Shakuntala Devi was born in Bangalore in 1929. Her father worked in a circus as a trapeze artist. When she was just 3 he discovered his daughter’s ability to memorize numbers. He left the circus and started to take her on road shows projecting her talent at calculating. At the age of six, she proved her mathematical capabilities in the University of Mysore.

Shakuntala Devi never received any formal education. Yet she was found to be an expert in highly complex mental mathematics. In 1944 she moved to London and went across a tour of Europe demonstrating her arithmetic abilities. She got the moniker ‘Human Computer’ after she appeared on a BBC show in 1950 when she and the computer had different answers to a complex math problem—and hers was right. In 1976 she moved to USA.

Some of the arithmetic skills that made her popular were –

  • Calculating Cube roots: It began with extracting cube roots of large numbers, which she could do in her head rapidly while still a child in the 1930s.
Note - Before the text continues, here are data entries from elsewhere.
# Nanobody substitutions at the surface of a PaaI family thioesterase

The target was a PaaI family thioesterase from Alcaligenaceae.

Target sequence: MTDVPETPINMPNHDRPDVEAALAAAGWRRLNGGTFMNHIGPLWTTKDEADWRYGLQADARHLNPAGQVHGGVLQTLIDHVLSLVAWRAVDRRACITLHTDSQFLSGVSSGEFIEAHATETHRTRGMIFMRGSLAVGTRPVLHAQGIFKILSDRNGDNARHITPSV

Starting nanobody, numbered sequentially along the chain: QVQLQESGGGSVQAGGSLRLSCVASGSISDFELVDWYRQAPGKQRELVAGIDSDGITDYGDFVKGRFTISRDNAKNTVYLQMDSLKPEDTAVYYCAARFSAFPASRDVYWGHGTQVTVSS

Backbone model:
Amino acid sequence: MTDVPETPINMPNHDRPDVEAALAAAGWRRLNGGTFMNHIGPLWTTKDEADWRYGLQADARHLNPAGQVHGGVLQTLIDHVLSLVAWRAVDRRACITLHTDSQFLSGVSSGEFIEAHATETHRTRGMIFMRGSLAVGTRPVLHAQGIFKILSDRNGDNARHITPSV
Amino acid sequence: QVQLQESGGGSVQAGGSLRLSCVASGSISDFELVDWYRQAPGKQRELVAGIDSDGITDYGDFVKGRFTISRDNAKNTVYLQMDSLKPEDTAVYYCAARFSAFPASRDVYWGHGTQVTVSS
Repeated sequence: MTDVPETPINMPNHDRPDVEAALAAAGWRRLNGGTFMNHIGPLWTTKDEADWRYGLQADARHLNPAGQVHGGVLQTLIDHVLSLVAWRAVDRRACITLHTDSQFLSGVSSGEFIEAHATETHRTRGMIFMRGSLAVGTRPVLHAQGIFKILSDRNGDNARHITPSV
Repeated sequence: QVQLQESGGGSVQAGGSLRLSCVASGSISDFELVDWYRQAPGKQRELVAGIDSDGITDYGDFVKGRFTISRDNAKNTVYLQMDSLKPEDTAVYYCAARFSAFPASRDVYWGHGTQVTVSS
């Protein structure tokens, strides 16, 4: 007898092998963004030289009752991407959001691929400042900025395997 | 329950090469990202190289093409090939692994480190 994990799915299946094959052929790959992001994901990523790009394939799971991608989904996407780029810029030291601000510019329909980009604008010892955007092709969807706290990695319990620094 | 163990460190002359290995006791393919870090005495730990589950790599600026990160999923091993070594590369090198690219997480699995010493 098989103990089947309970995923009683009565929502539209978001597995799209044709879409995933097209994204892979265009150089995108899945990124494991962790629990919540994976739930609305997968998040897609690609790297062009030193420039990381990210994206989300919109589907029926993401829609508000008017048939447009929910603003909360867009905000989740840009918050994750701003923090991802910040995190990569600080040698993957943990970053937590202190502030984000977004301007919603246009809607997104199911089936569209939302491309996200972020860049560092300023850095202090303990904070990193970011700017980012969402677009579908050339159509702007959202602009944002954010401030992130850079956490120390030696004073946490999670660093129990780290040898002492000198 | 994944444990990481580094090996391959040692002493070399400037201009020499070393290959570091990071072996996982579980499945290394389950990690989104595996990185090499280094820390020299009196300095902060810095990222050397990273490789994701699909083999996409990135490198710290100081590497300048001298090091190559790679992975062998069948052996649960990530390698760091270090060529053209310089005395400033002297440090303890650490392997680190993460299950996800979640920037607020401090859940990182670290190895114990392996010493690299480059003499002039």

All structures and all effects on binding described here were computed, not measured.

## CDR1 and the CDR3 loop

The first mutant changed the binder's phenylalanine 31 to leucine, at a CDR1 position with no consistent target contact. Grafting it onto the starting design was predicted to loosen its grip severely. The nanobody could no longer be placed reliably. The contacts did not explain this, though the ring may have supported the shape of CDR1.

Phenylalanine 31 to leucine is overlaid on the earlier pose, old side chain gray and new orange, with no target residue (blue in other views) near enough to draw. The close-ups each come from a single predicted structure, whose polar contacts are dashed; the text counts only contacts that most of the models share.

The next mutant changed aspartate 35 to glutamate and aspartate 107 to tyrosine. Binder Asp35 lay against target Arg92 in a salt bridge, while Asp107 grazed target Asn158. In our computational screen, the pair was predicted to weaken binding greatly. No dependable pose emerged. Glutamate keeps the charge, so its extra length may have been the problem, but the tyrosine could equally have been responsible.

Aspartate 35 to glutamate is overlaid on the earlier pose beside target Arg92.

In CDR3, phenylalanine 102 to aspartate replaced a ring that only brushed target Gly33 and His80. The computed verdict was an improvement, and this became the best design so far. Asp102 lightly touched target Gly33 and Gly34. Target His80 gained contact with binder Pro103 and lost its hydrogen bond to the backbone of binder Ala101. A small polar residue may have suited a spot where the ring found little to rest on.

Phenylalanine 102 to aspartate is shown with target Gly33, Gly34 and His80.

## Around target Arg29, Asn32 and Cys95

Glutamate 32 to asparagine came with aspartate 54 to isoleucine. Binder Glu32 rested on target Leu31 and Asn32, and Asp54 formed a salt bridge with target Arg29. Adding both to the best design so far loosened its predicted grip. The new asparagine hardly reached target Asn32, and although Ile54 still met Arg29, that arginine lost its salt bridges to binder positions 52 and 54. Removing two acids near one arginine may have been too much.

Then in 1988, in a test of her abilities conducted by the psychologist Arthur Jensen at the University of California-Berkeley, Shakuntala Devi mentally calculated the cube roots of 95,443,993 (answer 457) in 2 seconds, of 204,336,469 (answer 589) in 5 seconds, and of 2,373,927,704 (answer 1334) in 10 seconds.
  • Calculating Higher roots: She calculated the 7th root of 455,762,531,836,562,695,930,666,032,734,375 (answer 46,295) in 40 seconds. This means that 46,295 multiplied by itself seven times yields that number of 27 digits; Shakuntala Devi worked backwards from the 7th power to derive the root. This too was recorded in the test at Berkeley in 1988.
  • Doing Long multiplication: This is the skill that got her into the Guinness Book of Records in 1982. At Imperial College on June 18, 1980, Shakuntala Devi was asked to multiply two 13-digit numbers: 7,686,369,774,870 × 2,465,099,745,779. She got the answer in 28 seconds — 18,947,668,177,995,426,462,773,730.
  • Calendar calculations: Given any date in the last century, she could instantly say which day of the week that date fell on. For example, if you gave her the date July 31, 1920, she would immediately tell you that it was a Saturday. If the date was stated in the order month, day, year (for example, July-13-1920), her average response time was about 1 second. But when the dates were stated to her in the order year, month, day (for example 1920-July-31), “her answers came about as fast as one could start the stopwatch”, the 1988 test at Berkeley found

In 1960, Devi married Paritosh Banerji. They divorced years later, and the 2001 documentary “For Straights Only” claimed the marriage fell apart because Banerji was gay. She also once tried to forge a path into politics. She contested elections in 1980 as an independent candidate from two different localities — Mumbai and Medak. In Medak, her main opponent was the former prime minister, Indira Gandhi, whom Devi had openly criticized. Her fame, however, didn’t translate into votes, and she finished ninth.

In addition to her work as a mental calculator, Devi also applied her mathematical strength to pursue astrology. Devi was a notable astrologer and toured the world, seeing up to 60 clients a day. She was also an author of several books, including cookbooks and novels. She started with writing short stories and murder mysteries, and had a keen interest in music

In April 2013, Devi was admitted to a hospital in Bangalore with severe respiratory problems. Over the following two weeks she suffered from heart and kidney complications. She died in the hospital on 21 April 2013. She was 83 years old. On 4 November 2013, Devi was honoured with a Google Doodle on what would have been her 84th birthday.